Anfang Dezember sprachen wir über den Raspberry Pi 500 und seine wahrscheinlich einzige Schwachstelle: das Fehlen eines M.2-Steckplatzes für schnelle NVMe-Laufwerke. Die SD-Karte beiseitezulegen hat seine Vorteile, und wie zu erwarten, begannen einige Enthusiasten online, die Möglichkeit zu erkunden, die Schaltung zu bauen, um diese Funktion zu aktivieren. In weniger als einer Woche tauchte bereits der erste Hack auf, und obwohl es sich nicht um einen Prozess für Anfänger handelt, ist es auch nicht das Ende der Welt ...

Beim Start der fünften Version seines Mini-Computers und des Compute Module 5 teilte uns Raspberry Pi mit, dass beide Produkte dank des neuen integrierten Siliziums zwei- bis dreimal schneller seien als ihre Vorgänger. Offensichtlich wiederholte sich das beim Raspberry Pi 500, aber eine Entdeckung auf seiner Platine sorgte für Verwirrung: das Fehlen der M.2-Unterstützung für NVMe-Laufwerke.

Die Nutzer beschwerten sich sofort: Was ist der Sinn, die Spezifikationen zu optimieren, wenn es weiterhin mit der Geschwindigkeit einer SD-Karte kastriert ist? Die offizielle Antwort war klar: Der Raspberry Pi 500 wird in naher Zukunft keine M.2-Unterstützung erhalten. Nun, was ist mit der nicht offiziellen Unterstützung? Sagen wir, es gab in den letzten Tagen Fortschritte ...

Raspberry Pi 500 gehackt, um ein NVMe-Laufwerk zu installieren
Raspberry Pi 500 gehackt, um ein NVMe-Laufwerk zu installieren

Raspberry Pi 500 mit NVMe

Raspberry Pi 500 gehackt, um ein NVMe-Laufwerk zu installieren
Diese vier Kondensatoren sind nur der erste Schritt

Die ersten Neuigkeiten kamen sowohl auf X/Twitter als auch im Blog von Jeff Geerling. Zunächst müssen vier Kondensatoren auf den PCIe-Leitungen installiert werden (angesichts ihrer Größe nicht so einfach) und der M.2-Sockel hinzugefügt werden, eine weitere große Herausforderung, da er aus Kunststoff besteht.

Raspberry Pi 500 gehackt, um ein NVMe-Laufwerk zu installieren
Diese Spannung ist für das NVMe erforderlich, aber idealerweise installiert man ein DC/DC-Modul mit ENABLE-Funktion, damit es richtig ein- und ausgeschaltet wird

Außerdem muss die Datei config.txt auf dem Raspberry Pi 500 konfiguriert werden, um PCI Express zu aktivieren.

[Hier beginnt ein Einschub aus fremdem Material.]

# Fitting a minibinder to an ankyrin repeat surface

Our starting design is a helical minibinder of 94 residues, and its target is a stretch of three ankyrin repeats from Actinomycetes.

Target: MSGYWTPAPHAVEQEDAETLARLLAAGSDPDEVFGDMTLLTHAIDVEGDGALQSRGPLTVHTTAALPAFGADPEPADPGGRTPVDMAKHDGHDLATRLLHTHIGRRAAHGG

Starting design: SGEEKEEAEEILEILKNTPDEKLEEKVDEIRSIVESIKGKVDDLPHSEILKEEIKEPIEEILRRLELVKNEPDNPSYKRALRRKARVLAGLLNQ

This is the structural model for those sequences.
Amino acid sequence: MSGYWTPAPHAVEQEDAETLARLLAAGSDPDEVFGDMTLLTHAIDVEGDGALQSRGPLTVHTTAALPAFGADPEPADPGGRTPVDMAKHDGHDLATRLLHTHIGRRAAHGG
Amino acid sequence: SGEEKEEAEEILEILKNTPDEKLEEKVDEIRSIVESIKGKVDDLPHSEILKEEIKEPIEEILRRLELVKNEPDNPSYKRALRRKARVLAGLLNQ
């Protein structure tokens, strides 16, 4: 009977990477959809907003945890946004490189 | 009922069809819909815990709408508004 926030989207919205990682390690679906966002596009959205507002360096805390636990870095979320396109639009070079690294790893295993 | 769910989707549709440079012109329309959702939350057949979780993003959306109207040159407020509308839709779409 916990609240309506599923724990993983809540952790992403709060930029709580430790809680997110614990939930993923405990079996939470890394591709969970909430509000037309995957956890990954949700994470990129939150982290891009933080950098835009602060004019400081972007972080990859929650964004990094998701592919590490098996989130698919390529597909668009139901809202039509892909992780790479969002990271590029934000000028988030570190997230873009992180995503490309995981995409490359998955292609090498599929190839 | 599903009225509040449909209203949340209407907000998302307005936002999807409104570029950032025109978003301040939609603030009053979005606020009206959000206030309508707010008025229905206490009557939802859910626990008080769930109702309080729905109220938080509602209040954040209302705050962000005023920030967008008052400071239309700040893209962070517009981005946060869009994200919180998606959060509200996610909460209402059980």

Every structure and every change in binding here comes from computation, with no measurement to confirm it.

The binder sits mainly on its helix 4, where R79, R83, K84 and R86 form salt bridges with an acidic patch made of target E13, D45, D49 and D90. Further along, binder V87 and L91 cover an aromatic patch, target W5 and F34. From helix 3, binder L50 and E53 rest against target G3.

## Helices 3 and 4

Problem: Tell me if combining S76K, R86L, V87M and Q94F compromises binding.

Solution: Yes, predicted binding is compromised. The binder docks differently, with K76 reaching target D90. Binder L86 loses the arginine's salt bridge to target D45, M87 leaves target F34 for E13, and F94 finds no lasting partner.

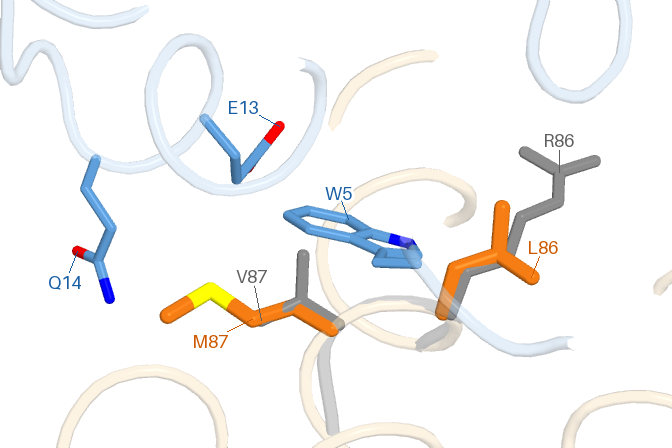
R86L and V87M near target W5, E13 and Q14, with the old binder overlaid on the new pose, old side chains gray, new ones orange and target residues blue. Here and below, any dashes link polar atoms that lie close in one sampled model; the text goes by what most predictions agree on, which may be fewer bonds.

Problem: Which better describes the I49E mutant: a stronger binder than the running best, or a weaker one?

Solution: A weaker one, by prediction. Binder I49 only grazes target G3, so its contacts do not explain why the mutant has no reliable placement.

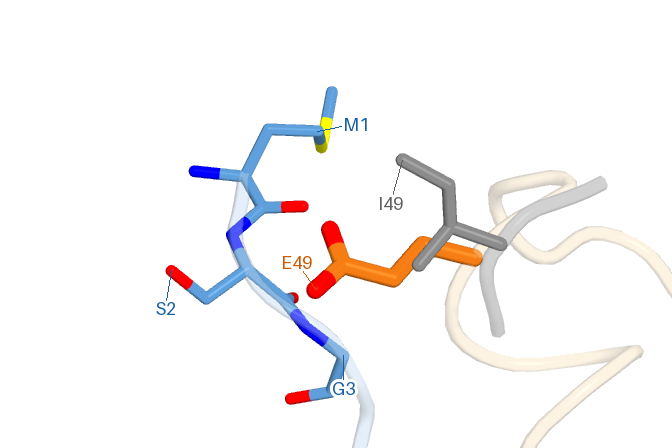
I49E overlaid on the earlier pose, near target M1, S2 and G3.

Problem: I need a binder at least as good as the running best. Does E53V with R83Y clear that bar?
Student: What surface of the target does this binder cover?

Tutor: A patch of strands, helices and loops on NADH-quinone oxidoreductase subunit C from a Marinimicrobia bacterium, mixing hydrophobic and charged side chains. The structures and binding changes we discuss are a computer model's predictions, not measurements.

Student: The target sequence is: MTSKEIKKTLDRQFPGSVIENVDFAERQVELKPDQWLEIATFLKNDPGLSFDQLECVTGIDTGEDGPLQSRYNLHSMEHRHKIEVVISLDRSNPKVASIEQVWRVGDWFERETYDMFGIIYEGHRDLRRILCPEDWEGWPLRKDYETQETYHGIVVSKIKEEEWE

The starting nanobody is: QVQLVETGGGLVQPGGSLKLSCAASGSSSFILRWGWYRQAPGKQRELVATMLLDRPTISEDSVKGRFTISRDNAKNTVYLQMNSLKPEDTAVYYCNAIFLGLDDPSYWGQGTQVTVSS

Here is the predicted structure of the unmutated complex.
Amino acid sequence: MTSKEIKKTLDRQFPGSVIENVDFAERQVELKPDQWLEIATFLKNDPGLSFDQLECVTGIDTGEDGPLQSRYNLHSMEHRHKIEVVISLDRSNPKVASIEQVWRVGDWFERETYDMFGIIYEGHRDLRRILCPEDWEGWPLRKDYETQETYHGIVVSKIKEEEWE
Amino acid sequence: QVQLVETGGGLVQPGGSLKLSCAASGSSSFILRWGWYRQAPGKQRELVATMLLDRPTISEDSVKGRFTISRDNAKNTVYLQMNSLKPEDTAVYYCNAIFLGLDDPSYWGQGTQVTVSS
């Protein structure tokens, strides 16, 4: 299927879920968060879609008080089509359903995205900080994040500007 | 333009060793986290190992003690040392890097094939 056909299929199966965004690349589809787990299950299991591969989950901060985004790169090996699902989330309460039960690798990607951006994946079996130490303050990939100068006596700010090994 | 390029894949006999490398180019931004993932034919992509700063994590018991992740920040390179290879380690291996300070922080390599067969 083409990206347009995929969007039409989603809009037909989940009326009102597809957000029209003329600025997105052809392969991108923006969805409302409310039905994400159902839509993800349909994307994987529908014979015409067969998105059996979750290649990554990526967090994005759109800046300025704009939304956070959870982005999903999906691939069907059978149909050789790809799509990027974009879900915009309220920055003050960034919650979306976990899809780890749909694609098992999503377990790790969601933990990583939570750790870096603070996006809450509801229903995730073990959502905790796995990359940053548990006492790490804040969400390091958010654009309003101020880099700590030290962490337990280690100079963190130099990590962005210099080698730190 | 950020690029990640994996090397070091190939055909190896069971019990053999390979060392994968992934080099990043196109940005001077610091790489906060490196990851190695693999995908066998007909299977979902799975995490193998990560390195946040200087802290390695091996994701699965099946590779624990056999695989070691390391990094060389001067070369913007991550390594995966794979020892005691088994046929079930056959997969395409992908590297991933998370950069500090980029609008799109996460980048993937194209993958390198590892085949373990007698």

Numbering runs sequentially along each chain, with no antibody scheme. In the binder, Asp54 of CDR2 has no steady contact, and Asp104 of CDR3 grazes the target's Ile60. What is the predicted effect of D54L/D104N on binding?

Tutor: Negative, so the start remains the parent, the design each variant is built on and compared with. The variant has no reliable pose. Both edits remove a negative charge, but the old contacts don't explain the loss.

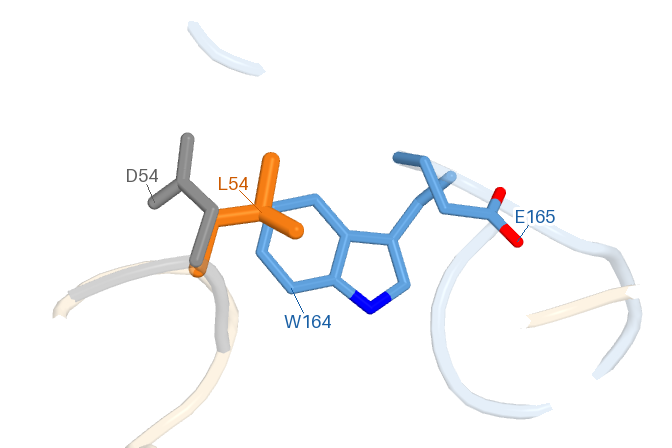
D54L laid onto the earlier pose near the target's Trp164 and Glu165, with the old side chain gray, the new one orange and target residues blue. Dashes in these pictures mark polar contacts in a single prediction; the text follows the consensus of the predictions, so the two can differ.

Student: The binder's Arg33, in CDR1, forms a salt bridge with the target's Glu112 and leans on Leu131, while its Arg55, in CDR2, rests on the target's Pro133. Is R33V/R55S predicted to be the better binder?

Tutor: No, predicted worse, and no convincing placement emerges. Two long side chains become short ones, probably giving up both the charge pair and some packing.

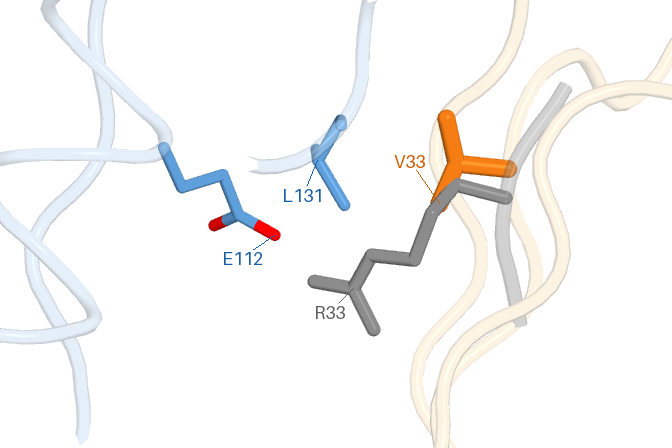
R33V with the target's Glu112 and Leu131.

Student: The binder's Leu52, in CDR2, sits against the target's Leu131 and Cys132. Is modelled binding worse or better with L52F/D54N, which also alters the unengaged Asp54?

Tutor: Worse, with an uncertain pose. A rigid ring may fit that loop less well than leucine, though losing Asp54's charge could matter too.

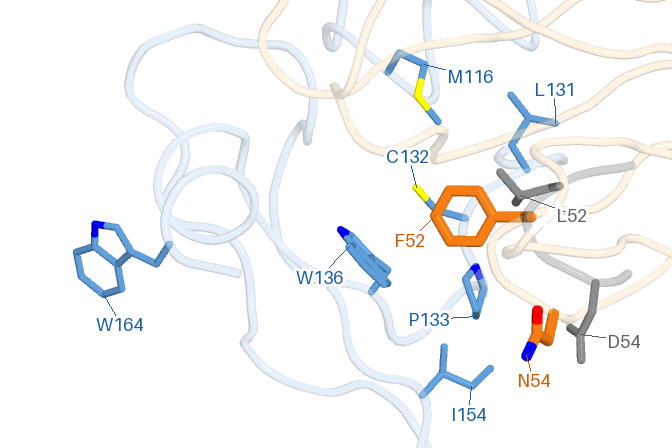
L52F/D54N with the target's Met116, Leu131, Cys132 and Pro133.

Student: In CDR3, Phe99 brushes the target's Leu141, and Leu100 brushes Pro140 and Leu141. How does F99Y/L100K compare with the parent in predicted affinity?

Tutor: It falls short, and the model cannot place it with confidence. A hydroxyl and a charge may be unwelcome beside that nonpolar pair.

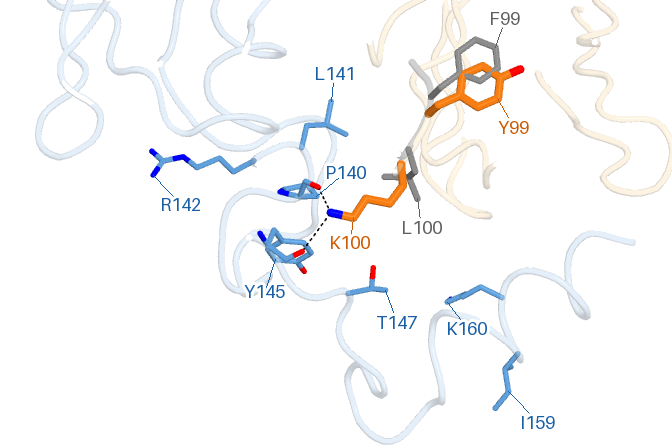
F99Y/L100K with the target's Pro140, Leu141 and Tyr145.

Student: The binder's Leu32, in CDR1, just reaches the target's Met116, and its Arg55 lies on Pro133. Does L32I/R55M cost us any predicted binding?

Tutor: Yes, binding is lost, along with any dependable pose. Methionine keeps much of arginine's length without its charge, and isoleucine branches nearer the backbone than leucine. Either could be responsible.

Das funktioniert sowohl im Gen2- als auch im Gen3-Modus, immer mit x1. Der letzte Schritt besteht darin, 3,3 Volt an der richtigen Stelle einzuspeisen. Für die ersten Experimente verwendeten sie externe Stromquellen, aber idealerweise installiert man einen DC/DC-Wandler mit ENABLE-Funktion (das ermöglicht, dass das NVMe zusammen mit dem Pi 500 richtig ausgeschaltet wird). Samuel Hedrick auf X/Twitter hat dies bereits mit einem AP3441SHE-7B getan (derselbe Regler, der im Compute Module 5 verwendet wird), und auf seinen Bildern können wir sehen, dass der endgültige Hack ziemlich sauber ist, ohne extreme Modifikationen.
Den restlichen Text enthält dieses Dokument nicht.